§ Task prompt
What is needed is an exact copy of the records, with the images left out.

(Material shown begins)

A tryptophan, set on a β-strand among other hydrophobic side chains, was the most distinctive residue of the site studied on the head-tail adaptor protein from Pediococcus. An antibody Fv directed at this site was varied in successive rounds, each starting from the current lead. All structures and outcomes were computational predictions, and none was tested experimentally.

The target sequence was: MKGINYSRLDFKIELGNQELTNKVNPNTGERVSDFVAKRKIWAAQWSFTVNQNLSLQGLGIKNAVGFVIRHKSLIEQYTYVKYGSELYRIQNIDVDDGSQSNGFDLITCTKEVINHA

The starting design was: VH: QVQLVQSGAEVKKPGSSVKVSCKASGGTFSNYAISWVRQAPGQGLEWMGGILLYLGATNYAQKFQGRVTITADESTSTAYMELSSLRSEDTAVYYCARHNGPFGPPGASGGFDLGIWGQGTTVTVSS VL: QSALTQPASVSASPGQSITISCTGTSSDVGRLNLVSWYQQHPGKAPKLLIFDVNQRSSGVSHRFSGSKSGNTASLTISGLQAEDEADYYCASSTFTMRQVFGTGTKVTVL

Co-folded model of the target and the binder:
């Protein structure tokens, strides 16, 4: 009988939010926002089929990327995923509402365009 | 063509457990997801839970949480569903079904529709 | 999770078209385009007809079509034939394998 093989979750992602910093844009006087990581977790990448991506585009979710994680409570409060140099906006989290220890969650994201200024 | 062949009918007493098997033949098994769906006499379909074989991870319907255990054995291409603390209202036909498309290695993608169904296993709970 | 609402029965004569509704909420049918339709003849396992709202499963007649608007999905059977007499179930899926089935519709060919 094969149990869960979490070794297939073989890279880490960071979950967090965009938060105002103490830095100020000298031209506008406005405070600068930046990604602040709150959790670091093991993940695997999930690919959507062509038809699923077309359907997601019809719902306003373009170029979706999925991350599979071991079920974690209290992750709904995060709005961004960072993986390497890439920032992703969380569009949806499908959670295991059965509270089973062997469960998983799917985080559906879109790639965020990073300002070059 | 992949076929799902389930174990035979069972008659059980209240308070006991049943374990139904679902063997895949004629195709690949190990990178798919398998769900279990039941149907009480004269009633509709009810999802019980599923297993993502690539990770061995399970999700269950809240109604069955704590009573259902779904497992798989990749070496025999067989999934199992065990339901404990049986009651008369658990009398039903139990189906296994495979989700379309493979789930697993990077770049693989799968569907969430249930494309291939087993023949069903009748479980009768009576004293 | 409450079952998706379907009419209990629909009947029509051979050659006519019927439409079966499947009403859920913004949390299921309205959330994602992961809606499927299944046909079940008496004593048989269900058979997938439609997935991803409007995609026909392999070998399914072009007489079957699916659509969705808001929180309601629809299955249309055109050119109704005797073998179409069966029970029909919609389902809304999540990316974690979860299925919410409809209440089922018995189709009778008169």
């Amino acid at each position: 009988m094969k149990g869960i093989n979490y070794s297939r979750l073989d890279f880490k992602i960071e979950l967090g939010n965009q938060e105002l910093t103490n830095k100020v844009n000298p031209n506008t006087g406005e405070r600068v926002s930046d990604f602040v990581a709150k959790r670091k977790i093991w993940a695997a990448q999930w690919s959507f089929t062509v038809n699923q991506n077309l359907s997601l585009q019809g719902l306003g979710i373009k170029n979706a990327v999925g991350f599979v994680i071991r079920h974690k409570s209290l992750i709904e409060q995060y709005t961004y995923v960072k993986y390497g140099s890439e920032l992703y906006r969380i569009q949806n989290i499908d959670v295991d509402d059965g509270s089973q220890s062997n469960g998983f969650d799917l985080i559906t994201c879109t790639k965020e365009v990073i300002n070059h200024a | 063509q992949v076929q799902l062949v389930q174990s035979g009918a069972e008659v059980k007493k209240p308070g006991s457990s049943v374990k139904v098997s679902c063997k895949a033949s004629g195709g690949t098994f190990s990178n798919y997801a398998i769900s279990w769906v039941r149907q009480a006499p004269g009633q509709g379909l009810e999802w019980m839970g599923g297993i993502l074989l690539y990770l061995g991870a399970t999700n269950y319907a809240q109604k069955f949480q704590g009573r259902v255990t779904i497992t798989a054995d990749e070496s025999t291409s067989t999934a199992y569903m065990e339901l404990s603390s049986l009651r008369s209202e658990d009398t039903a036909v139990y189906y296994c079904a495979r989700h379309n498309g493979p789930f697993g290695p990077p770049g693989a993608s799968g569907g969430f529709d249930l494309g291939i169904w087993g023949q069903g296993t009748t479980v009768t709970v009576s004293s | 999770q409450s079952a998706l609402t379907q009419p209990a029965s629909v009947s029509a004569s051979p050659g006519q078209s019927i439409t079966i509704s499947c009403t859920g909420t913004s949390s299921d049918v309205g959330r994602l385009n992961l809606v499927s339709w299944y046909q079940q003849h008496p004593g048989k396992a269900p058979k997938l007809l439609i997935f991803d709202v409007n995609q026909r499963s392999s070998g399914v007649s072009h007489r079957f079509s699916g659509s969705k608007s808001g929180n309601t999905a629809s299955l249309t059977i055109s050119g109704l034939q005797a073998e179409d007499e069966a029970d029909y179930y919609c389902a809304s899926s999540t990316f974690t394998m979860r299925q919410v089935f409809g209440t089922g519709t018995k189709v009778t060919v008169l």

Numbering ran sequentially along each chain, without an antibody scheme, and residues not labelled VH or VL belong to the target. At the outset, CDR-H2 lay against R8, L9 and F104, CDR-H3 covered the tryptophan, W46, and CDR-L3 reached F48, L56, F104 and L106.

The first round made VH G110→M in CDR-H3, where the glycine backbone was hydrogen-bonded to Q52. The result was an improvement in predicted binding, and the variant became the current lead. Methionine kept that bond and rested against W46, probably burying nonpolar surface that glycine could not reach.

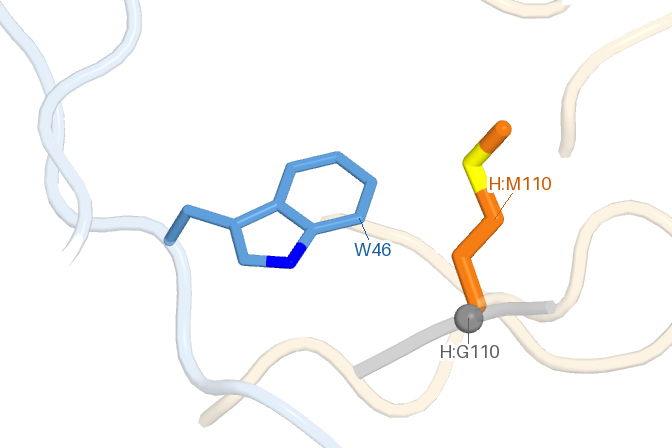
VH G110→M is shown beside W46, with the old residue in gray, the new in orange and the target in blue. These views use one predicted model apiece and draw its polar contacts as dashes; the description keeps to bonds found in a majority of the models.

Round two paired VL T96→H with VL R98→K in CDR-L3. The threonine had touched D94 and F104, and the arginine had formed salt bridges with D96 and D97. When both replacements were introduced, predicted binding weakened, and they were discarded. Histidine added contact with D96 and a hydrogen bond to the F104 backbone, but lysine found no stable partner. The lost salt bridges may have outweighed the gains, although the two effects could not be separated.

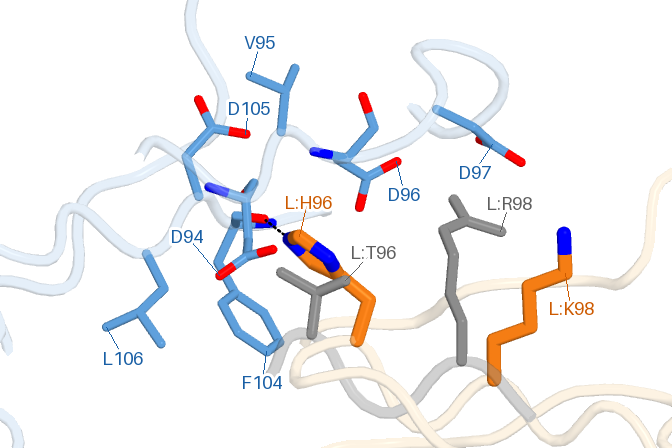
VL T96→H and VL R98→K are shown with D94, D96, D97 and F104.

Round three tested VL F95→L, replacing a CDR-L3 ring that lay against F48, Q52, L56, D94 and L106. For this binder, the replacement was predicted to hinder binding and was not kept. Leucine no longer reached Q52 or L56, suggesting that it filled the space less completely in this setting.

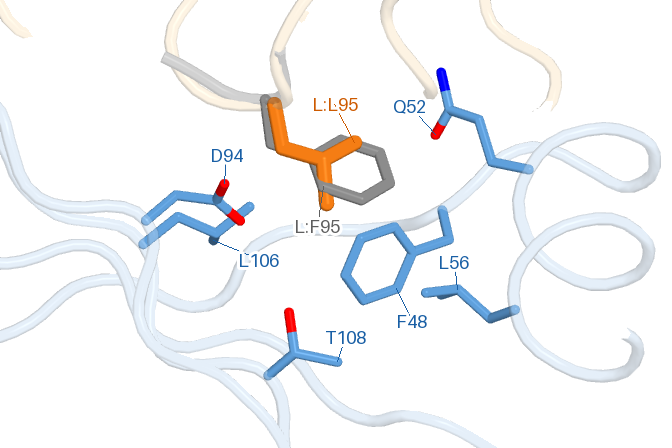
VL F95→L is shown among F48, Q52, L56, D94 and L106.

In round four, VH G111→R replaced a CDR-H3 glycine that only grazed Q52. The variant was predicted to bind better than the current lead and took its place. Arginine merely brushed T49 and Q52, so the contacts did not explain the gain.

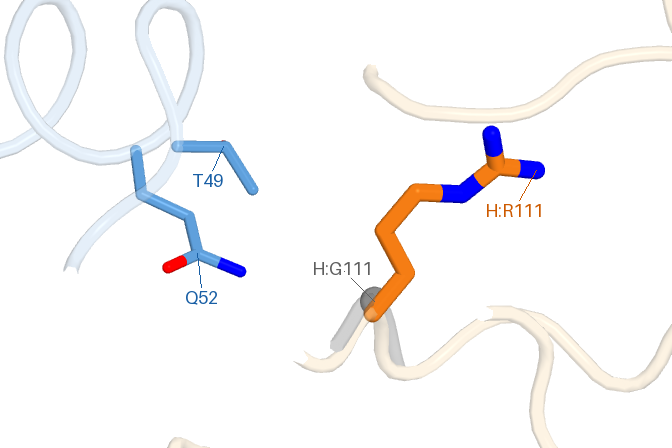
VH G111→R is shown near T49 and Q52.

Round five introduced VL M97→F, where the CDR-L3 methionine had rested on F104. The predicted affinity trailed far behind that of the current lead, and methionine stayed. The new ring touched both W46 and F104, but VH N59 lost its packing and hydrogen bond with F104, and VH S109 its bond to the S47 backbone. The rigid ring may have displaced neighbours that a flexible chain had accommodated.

(Material shown ends)

§ Output below
A tryptophan, set on a β-strand among other hydrophobic side chains, was the most distinctive residue of the site studied on the head-tail adaptor protein from Pediococcus. An antibody Fv directed at this site was varied in successive rounds, each starting from the current lead. All structures and outcomes were computational predictions, and none was tested experimentally.

The target sequence was: MKGINYSRLDFKIELGNQELTNKVNPNTGERVSDFVAKRKIWAAQWSFTVNQNLSLQGLGIKNAVGFVIRHKSLIEQYTYVKYGSELYRIQNIDVDDGSQSNGFDLITCTKEVINHA

The starting design was: VH: QVQLVQSGAEVKKPGSSVKVSCKASGGTFSNYAISWVRQAPGQGLEWMGGILLYLGATNYAQKFQGRVTITADESTSTAYMELSSLRSEDTAVYYCARHNGPFGPPGASGGFDLGIWGQGTTVTVSS VL: QSALTQPASVSASPGQSITISCTGTSSDVGRLNLVSWYQQHPGKAPKLLIFDVNQRSSGVSHRFSGSKSGNTASLTISGLQAEDEADYYCASSTFTMRQVFGTGTKVTVL

Co-folded model of the target and the binder:
């Protein structure tokens, strides 16, 4: 009988939010926002089929990327995923509402365009 | 063509457990997801839970949480569903079904529709 | 999770078209385009007809079509034939394998 093989979750992602910093844009006087990581977790990448991506585009979710994680409570409060140099906006989290220890969650994201200024 | 062949009918007493098997033949098994769906006499379909074989991870319907255990054995291409603390209202036909498309290695993608169904296993709970 | 609402029965004569509704909420049918339709003849396992709202499963007649608007999905059977007499179930899926089935519709060919 094969149990869960979490070794297939073989890279880490960071979950967090965009938060105002103490830095100020000298031209506008406005405070600068930046990604602040709150959790670091093991993940695997999930690919959507062509038809699923077309359907997601019809719902306003373009170029979706999925991350599979071991079920974690209290992750709904995060709005961004960072993986390497890439920032992703969380569009949806499908959670295991059965509270089973062997469960998983799917985080559906879109790639965020990073300002070059 | 992949076929799902389930174990035979069972008659059980209240308070006991049943374990139904679902063997895949004629195709690949190990990178798919398998769900279990039941149907009480004269009633509709009810999802019980599923297993993502690539990770061995399970999700269950809240109604069955704590009573259902779904497992798989990749070496025999067989999934199992065990339901404990049986009651008369658990009398039903139990189906296994495979989700379309493979789930697993990077770049693989799968569907969430249930494309291939087993023949069903009748479980009768009576004293 | 409450079952998706379907009419209990629909009947029509051979050659006519019927439409079966499947009403859920913004949390299921309205959330994602992961809606499927299944046909079940008496004593048989269900058979997938439609997935991803409007995609026909392999070998399914072009007489079957699916659509969705808001929180309601629809299955249309055109050119109704005797073998179409069966029970029909919609389902809304999540990316974690979860299925919410409809209440089922018995189709009778008169």
């Amino acid at each position: 009988m094969k149990g869960i093989n979490y070794s297939r979750l073989d890279f880490k992602i960071e979950l967090g939010n965009q938060e105002l910093t103490n830095k100020v844009n000298p031209n506008t006087g406005e405070r600068v926002s930046d990604f602040v990581a709150k959790r670091k977790i093991w993940a695997a990448q999930w690919s959507f089929t062509v038809n699923q991506n077309l359907s997601l585009q019809g719902l306003g979710i373009k170029n979706a990327v999925g991350f599979v994680i071991r079920h974690k409570s209290l992750i709904e409060q995060y709005t961004y995923v960072k993986y390497g140099s890439e920032l992703y906006r969380i569009q949806n989290i499908d959670v295991d509402d059965g509270s089973q220890s062997n469960g998983f969650d799917l985080i559906t994201c879109t790639k965020e365009v990073i300002n070059h200024a | 063509q992949v076929q799902l062949v389930q174990s035979g009918a069972e008659v059980k007493k209240p308070g006991s457990s049943v374990k139904v098997s679902c063997k895949a033949s004629g195709g690949t098994f190990s990178n798919y997801a398998i769900s279990w769906v039941r149907q009480a006499p004269g009633q509709g379909l009810e999802w019980m839970g599923g297993i993502l074989l690539y990770l061995g991870a399970t999700n269950y319907a809240q109604k069955f949480q704590g009573r259902v255990t779904i497992t798989a054995d990749e070496s025999t291409s067989t999934a199992y569903m065990e339901l404990s603390s049986l009651r008369s209202e658990d009398t039903a036909v139990y189906y296994c079904a495979r989700h379309n498309g493979p789930f697993g290695p990077p770049g693989a993608s799968g569907g969430f529709d249930l494309g291939i169904w087993g023949q069903g296993t009748t479980v009768t709970v009576s004293s | 999770q409450s079952a998706l609402t379907q009419p209990a029965s629909v009947s029509a004569s051979p050659g006519q078209s019927i439409t079966i509704s499947c009403t859920g909420t913004s949390s299921d049918v309205g959330r994602l385009n992961l809606v499927s339709w299944y046909q079940q003849h008496p004593g048989k396992a269900p058979k997938l007809l439609i997935f991803d709202v409007n995609q026909r499963s392999s070998g399914v007649s072009h007489r079957f079509s699916g659509s969705k608007s808001g929180n309601t999905a629809s299955l249309t059977i055109s050119g109704l034939q005797a073998e179409d007499e069966a029970d029909y179930y919609c389902a809304s899926s999540t990316f974690t394998m979860r299925q919410v089935f409809g209440t089922g519709t018995k189709v009778t060919v008169l």

Numbering ran sequentially along each chain, without an antibody scheme, and residues not labelled VH or VL belong to the target. At the outset, CDR-H2 lay against R8, L9 and F104, CDR-H3 covered the tryptophan, W46, and CDR-L3 reached F48, L56, F104 and L106.

The first round made VH G110→M in CDR-H3, where the glycine backbone was hydrogen-bonded to Q52. The result was an improvement in predicted binding, and the variant became the current lead. Methionine kept that bond and rested against W46, probably burying nonpolar surface that glycine could not reach.

VH G110→M is shown beside W46, with the old residue in gray, the new in orange and the target in blue. These views use one predicted model apiece and draw its polar contacts as dashes; the description keeps to bonds found in a majority of the models.

Round two paired VL T96→H with VL R98→K in CDR-L3. The threonine had touched D94 and F104, and the arginine had formed salt bridges with D96 and D97. When both replacements were introduced, predicted binding weakened, and they were discarded. Histidine added contact with D96 and a hydrogen bond to the F104 backbone, but lysine found no stable partner. The lost salt bridges may have outweighed the gains, although the two effects could not be separated.

VL T96→H and VL R98→K are shown with D94, D96, D97 and F104.

Round three tested VL F95→L, replacing a CDR-L3 ring that lay against F48, Q52, L56, D94 and L106. For this binder, the replacement was predicted to hinder binding and was not kept. Leucine no longer reached Q52 or L56, suggesting that it filled the space less completely in this setting.

VL F95→L is shown among F48, Q52, L56, D94 and L106.

In round four, VH G111→R replaced a CDR-H3 glycine that only grazed Q52. The variant was predicted to bind better than the current lead and took its place. Arginine merely brushed T49 and Q52, so the contacts did not explain the gain.

VH G111→R is shown near T49 and Q52.

Round five introduced VL M97→F, where the CDR-L3 methionine had rested on F104. The predicted affinity trailed far behind that of the current lead, and methionine stayed. The new ring touched both W46 and F104, but VH N59 lost its packing and hydrogen bond with F104, and VH S109 its bond to the S47 backbone. The rigid ring may have displaced neighbours that a flexible chain had accommodated.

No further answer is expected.